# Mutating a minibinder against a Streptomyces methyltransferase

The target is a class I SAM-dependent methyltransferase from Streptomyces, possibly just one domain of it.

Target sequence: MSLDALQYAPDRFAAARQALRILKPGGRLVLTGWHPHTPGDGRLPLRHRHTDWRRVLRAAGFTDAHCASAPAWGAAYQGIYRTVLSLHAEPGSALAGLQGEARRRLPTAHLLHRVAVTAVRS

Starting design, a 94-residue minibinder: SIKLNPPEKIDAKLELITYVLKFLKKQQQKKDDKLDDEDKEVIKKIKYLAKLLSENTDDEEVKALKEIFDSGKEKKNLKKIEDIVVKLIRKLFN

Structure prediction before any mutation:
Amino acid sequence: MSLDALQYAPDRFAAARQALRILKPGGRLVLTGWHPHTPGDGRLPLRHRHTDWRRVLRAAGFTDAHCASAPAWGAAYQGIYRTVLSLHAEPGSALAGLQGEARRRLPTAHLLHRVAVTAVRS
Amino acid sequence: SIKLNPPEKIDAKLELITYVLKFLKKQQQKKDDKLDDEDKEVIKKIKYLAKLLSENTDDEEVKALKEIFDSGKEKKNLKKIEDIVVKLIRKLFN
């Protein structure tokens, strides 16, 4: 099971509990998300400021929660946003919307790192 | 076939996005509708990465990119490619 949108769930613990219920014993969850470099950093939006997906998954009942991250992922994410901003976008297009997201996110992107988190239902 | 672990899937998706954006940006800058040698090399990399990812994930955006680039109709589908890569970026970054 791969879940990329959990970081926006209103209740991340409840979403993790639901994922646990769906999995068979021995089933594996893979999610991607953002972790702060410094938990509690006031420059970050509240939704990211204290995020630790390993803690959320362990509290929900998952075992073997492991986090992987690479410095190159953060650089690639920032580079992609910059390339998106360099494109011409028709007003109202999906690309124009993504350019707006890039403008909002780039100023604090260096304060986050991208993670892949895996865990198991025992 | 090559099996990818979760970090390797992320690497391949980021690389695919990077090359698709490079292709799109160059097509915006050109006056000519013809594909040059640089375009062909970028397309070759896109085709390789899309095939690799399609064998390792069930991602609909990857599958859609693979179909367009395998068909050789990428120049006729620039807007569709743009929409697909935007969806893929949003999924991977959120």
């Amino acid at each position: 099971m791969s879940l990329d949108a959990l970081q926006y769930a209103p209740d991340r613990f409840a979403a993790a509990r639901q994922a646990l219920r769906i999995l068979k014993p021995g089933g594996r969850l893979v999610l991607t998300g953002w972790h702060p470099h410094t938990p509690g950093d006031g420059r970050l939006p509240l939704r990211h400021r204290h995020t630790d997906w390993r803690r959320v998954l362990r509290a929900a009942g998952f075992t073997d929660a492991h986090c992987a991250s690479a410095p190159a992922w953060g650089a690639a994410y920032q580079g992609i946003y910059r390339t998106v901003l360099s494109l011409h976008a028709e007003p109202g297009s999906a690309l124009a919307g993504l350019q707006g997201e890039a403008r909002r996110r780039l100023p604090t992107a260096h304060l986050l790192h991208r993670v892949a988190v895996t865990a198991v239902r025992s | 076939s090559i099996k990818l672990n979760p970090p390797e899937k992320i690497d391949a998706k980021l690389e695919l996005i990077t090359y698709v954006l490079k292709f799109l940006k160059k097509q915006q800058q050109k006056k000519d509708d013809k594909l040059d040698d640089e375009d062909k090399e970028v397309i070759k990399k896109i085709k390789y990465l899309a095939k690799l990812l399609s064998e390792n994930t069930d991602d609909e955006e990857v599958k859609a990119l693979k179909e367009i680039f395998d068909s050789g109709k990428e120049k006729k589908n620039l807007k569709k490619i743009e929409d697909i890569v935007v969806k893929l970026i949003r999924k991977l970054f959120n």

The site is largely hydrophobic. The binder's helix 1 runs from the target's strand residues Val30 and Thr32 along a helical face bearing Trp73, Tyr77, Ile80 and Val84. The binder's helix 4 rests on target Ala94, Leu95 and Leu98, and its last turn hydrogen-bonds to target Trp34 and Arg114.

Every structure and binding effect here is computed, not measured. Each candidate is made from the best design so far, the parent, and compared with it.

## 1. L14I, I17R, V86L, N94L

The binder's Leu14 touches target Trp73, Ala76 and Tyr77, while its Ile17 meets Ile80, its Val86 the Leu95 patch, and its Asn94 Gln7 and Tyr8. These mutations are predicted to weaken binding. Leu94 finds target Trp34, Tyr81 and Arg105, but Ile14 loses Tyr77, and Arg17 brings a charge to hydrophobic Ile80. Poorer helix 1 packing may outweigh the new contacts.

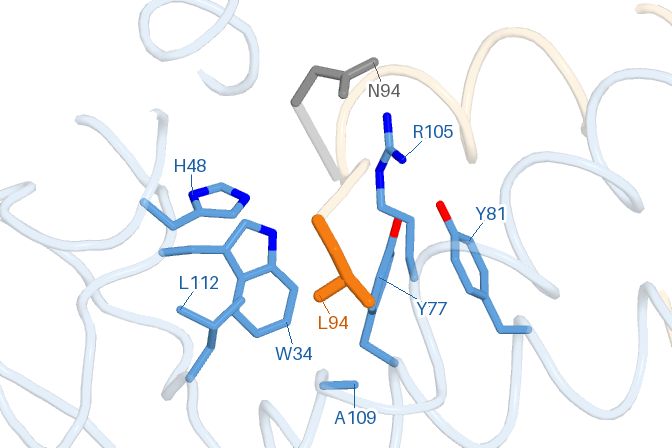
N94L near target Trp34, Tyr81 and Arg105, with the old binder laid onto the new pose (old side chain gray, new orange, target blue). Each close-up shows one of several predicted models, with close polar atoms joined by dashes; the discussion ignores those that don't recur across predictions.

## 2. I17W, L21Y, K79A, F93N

-=-=-

# [TRY IT]
Write out exactly the lines that run from the one containing "The binder's Leu14" to the last line of the entries above, both ends kept, pictures left out.

# [ANSWER BOX]
The binder's Leu14 touches target Trp73, Ala76 and Tyr77, while its Ile17 meets Ile80, its Val86 the Leu95 patch, and its Asn94 Gln7 and Tyr8. These mutations are predicted to weaken binding. Leu94 finds target Trp34, Tyr81 and Arg105, but Ile14 loses Tyr77, and Arg17 brings a charge to hydrophobic Ile80. Poorer helix 1 packing may outweigh the new contacts.

N94L near target Trp34, Tyr81 and Arg105, with the old binder laid onto the new pose (old side chain gray, new orange, target blue). Each close-up shows one of several predicted models, with close polar atoms joined by dashes; the discussion ignores those that don't recur across predictions.

## 2. I17W, L21Y, K79A, F93N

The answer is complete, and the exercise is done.